▶ Goal of the exercise: If a record below holds a picture, drop the picture and copy everything else exactly.

▶ Available data:
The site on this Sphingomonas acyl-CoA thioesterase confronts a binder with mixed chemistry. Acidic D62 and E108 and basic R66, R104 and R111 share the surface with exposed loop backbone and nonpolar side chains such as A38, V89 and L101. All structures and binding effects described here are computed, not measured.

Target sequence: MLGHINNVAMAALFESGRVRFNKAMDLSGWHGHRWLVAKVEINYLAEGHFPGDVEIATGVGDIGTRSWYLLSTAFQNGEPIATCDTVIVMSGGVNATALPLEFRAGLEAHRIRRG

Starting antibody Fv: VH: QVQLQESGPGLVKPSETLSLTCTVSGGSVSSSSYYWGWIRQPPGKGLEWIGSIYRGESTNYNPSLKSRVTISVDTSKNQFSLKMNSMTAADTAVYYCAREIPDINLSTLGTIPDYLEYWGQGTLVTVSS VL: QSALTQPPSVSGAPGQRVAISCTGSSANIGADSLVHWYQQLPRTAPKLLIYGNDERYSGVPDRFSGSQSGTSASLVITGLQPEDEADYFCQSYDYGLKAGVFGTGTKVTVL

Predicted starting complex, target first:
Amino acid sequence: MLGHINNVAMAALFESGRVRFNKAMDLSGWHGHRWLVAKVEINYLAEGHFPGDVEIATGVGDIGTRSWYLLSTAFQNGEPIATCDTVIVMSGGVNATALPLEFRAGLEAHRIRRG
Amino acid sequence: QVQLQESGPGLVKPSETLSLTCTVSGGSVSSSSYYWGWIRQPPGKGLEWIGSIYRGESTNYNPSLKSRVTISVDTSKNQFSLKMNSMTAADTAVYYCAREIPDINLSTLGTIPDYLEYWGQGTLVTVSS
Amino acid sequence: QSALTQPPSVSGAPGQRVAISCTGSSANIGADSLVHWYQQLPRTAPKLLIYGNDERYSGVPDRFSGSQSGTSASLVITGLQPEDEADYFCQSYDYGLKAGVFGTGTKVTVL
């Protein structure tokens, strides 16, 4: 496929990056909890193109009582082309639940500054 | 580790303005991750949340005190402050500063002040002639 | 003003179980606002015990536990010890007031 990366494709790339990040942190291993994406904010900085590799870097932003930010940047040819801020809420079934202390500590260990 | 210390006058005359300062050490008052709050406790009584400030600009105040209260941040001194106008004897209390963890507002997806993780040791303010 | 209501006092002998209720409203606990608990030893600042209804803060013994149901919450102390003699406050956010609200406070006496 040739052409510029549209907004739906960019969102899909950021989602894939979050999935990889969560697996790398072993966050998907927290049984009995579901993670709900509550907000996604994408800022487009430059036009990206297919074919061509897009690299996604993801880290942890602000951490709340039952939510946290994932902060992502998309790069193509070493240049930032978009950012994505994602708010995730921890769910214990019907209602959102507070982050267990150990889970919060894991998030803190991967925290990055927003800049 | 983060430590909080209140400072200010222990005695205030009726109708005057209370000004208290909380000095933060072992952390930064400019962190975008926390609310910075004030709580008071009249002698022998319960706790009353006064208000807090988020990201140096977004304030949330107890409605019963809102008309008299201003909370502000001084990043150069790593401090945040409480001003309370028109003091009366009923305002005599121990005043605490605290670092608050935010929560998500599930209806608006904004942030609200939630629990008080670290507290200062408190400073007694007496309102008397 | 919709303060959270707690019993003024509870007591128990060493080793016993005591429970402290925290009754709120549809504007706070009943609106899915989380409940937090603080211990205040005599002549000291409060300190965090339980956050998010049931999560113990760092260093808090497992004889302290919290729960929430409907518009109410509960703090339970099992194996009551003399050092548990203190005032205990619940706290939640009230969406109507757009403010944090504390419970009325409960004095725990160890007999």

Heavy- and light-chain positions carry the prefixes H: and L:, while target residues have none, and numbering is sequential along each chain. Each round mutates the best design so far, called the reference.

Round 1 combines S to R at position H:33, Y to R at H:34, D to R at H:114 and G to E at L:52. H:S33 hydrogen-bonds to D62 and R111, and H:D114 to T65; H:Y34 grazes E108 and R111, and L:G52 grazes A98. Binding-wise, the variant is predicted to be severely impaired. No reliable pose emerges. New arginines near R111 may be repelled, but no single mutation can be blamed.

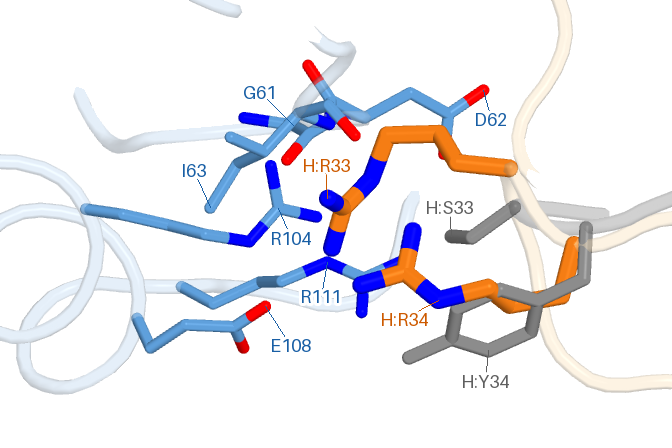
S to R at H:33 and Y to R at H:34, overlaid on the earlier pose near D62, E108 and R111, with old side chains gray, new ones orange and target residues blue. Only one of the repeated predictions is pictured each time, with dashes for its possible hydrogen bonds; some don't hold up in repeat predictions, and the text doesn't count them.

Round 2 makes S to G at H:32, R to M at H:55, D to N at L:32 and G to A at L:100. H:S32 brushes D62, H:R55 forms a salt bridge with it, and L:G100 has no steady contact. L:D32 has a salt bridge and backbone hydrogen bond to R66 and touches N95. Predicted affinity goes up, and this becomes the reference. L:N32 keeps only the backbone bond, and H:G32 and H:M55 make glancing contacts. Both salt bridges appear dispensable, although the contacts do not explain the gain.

▶ Written reply:
The site on this Sphingomonas acyl-CoA thioesterase confronts a binder with mixed chemistry. Acidic D62 and E108 and basic R66, R104 and R111 share the surface with exposed loop backbone and nonpolar side chains such as A38, V89 and L101. All structures and binding effects described here are computed, not measured.

Target sequence: MLGHINNVAMAALFESGRVRFNKAMDLSGWHGHRWLVAKVEINYLAEGHFPGDVEIATGVGDIGTRSWYLLSTAFQNGEPIATCDTVIVMSGGVNATALPLEFRAGLEAHRIRRG

Starting antibody Fv: VH: QVQLQESGPGLVKPSETLSLTCTVSGGSVSSSSYYWGWIRQPPGKGLEWIGSIYRGESTNYNPSLKSRVTISVDTSKNQFSLKMNSMTAADTAVYYCAREIPDINLSTLGTIPDYLEYWGQGTLVTVSS VL: QSALTQPPSVSGAPGQRVAISCTGSSANIGADSLVHWYQQLPRTAPKLLIYGNDERYSGVPDRFSGSQSGTSASLVITGLQPEDEADYFCQSYDYGLKAGVFGTGTKVTVL

Predicted starting complex, target first:
Amino acid sequence: MLGHINNVAMAALFESGRVRFNKAMDLSGWHGHRWLVAKVEINYLAEGHFPGDVEIATGVGDIGTRSWYLLSTAFQNGEPIATCDTVIVMSGGVNATALPLEFRAGLEAHRIRRG
Amino acid sequence: QVQLQESGPGLVKPSETLSLTCTVSGGSVSSSSYYWGWIRQPPGKGLEWIGSIYRGESTNYNPSLKSRVTISVDTSKNQFSLKMNSMTAADTAVYYCAREIPDINLSTLGTIPDYLEYWGQGTLVTVSS
Amino acid sequence: QSALTQPPSVSGAPGQRVAISCTGSSANIGADSLVHWYQQLPRTAPKLLIYGNDERYSGVPDRFSGSQSGTSASLVITGLQPEDEADYFCQSYDYGLKAGVFGTGTKVTVL
């Protein structure tokens, strides 16, 4: 496929990056909890193109009582082309639940500054 | 580790303005991750949340005190402050500063002040002639 | 003003179980606002015990536990010890007031 990366494709790339990040942190291993994406904010900085590799870097932003930010940047040819801020809420079934202390500590260990 | 210390006058005359300062050490008052709050406790009584400030600009105040209260941040001194106008004897209390963890507002997806993780040791303010 | 209501006092002998209720409203606990608990030893600042209804803060013994149901919450102390003699406050956010609200406070006496 040739052409510029549209907004739906960019969102899909950021989602894939979050999935990889969560697996790398072993966050998907927290049984009995579901993670709900509550907000996604994408800022487009430059036009990206297919074919061509897009690299996604993801880290942890602000951490709340039952939510946290994932902060992502998309790069193509070493240049930032978009950012994505994602708010995730921890769910214990019907209602959102507070982050267990150990889970919060894991998030803190991967925290990055927003800049 | 983060430590909080209140400072200010222990005695205030009726109708005057209370000004208290909380000095933060072992952390930064400019962190975008926390609310910075004030709580008071009249002698022998319960706790009353006064208000807090988020990201140096977004304030949330107890409605019963809102008309008299201003909370502000001084990043150069790593401090945040409480001003309370028109003091009366009923305002005599121990005043605490605290670092608050935010929560998500599930209806608006904004942030609200939630629990008080670290507290200062408190400073007694007496309102008397 | 919709303060959270707690019993003024509870007591128990060493080793016993005591429970402290925290009754709120549809504007706070009943609106899915989380409940937090603080211990205040005599002549000291409060300190965090339980956050998010049931999560113990760092260093808090497992004889302290919290729960929430409907518009109410509960703090339970099992194996009551003399050092548990203190005032205990619940706290939640009230969406109507757009403010944090504390419970009325409960004095725990160890007999």

Heavy- and light-chain positions carry the prefixes H: and L:, while target residues have none, and numbering is sequential along each chain. Each round mutates the best design so far, called the reference.

Round 1 combines S to R at position H:33, Y to R at H:34, D to R at H:114 and G to E at L:52. H:S33 hydrogen-bonds to D62 and R111, and H:D114 to T65; H:Y34 grazes E108 and R111, and L:G52 grazes A98. Binding-wise, the variant is predicted to be severely impaired. No reliable pose emerges. New arginines near R111 may be repelled, but no single mutation can be blamed.

S to R at H:33 and Y to R at H:34, overlaid on the earlier pose near D62, E108 and R111, with old side chains gray, new ones orange and target residues blue. Only one of the repeated predictions is pictured each time, with dashes for its possible hydrogen bonds; some don't hold up in repeat predictions, and the text doesn't count them.

Round 2 makes S to G at H:32, R to M at H:55, D to N at L:32 and G to A at L:100. H:S32 brushes D62, H:R55 forms a salt bridge with it, and L:G100 has no steady contact. L:D32 has a salt bridge and backbone hydrogen bond to R66 and touches N95. Predicted affinity goes up, and this becomes the reference. L:N32 keeps only the backbone bond, and H:G32 and H:M55 make glancing contacts. Both salt bridges appear dispensable, although the contacts do not explain the gain.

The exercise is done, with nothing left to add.